As early as the 1950s, in a continuation of Dadaist montage techniques, he created his own assemblages and material collages from found wood or metal fragments, which pointed ahead to works by the Nouveaux Réalistes. He further developed their structural principle in many directions. For example, he incorporated objects of daily use, written documents and pictures that reflected the reality of everyday life and society, but also painterly and sculptural informal elements that partly anticipate the aesthetics of Franz West's Passstücke. He sent cards collaged from photocopies, newspaper clips and selected stamps, partly re-photographed, to acquaintances as mail art avant la lettre. Here he propagated the concerns of the ecological and peace movements and referred to political debates. Above all, however, he polemicised against "Pseudokünstler und Schaumschläger" (pseudo-artists and boasters). He forcefully proclaimed true artistry, as he saw it in Vincent van Gogh, for example, and insisted on his unquestionable sensitivity, moral integrity and uncompromising authenticity, which also included an ascetic life as a misunderstood artist. Frieberger himself embodied and cultivated this myth astonishingly convincingly.

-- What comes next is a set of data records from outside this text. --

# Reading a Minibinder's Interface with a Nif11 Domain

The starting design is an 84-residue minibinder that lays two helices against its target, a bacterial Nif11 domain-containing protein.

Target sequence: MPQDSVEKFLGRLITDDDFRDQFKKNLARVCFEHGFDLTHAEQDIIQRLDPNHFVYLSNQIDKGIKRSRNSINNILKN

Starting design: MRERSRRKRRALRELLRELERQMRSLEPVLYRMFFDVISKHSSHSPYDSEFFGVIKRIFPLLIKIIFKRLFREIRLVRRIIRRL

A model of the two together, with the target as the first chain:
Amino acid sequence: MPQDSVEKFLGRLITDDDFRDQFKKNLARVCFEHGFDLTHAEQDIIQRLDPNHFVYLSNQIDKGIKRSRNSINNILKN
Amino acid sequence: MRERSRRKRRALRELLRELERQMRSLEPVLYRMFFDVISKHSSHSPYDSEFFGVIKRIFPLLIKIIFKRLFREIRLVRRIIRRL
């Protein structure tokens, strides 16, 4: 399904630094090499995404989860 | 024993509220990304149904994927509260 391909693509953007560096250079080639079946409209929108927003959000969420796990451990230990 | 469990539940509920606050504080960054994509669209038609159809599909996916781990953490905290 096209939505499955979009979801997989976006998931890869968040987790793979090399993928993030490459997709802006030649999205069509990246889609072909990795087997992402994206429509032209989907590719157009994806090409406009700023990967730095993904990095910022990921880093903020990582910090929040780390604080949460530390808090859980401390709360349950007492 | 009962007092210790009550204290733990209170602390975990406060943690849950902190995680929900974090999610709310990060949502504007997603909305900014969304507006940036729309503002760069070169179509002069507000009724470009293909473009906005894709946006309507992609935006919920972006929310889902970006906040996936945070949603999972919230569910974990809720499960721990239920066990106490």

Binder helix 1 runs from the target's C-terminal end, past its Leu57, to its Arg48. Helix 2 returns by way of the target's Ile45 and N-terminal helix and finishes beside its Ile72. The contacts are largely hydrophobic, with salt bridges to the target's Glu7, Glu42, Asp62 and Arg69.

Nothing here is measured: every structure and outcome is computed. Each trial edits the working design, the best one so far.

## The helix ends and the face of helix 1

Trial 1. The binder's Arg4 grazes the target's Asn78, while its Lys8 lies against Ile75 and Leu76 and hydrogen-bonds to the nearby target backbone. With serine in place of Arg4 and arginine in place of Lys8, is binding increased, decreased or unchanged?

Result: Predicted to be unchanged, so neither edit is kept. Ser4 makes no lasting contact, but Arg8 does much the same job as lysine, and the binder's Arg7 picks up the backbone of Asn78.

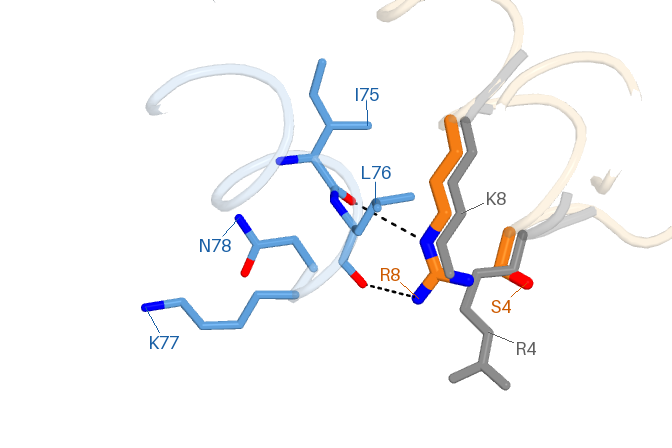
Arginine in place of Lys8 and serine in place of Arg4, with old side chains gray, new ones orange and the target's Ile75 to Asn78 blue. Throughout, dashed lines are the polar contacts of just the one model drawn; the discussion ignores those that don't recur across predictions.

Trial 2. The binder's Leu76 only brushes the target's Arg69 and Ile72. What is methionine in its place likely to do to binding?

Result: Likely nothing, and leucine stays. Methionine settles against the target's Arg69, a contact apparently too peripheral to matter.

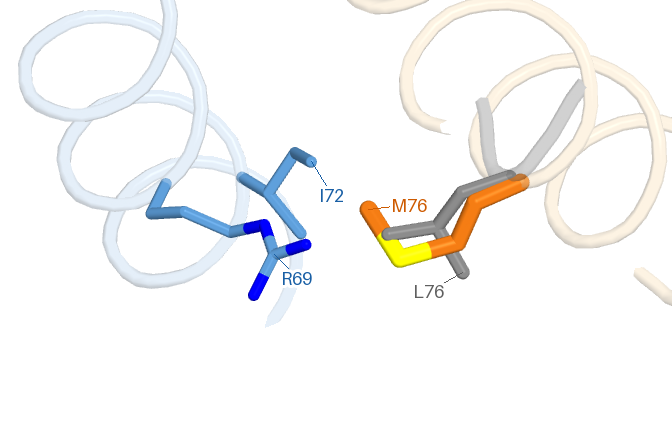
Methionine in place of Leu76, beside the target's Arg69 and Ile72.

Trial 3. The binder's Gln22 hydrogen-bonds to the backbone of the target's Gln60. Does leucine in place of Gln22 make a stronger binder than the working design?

He used photography in different forms, ranging from portraits of artist friends and "straight" shots of his life partners and environments to subjective photography and abstract colour and material studies. All this found its way into his montages as well as into his photographic stagings, in which Frieberger's artistic position found its most fruitful medium: a pictorial space that could be shaped on several levels, in which he could combine his exuberant aesthetic concerns and thus contextualise and convey them in a self-determined way. After precise planning, he put together arrangements which, in the photographic record, can be regarded as an artistic articulation and at the same time as a reflection of their authentic origins: Tableaux that always refer to the real life contexts of the author, even if they were not conceived as self-portraits. These included, for example, his wardrobe, from which he drew costumes for fellow performers.
In addition to himself, as the most important protagonist of his artist photography, Frieberger's photographic productions often feature children, who ideally portrayed the concept of creation as playful-serious exploration. Poetically designed scenarios were created through subtle interventions on trees, hay bales or ruinous walls, which appear in the photographs as if art, nature and old building fabric had grown harmoniously. Similarly, he placed his photographs and even more frequently his objects in the Lower Austrian landscape, also merging surroundings and artworks through double exposures. He wrote catchwords as integral parts of the composition on matching (wall) surfaces, which meant that as work titles they were safe from any misleading transcription. While preparing his estate, Frieberger finally began to determine even the framing of his photographs down to the smallest detail. The majority of the photographic part of his oeuvre defined by him was taken over by the OstLicht photo collection after his death and is now being exhibited for the first time.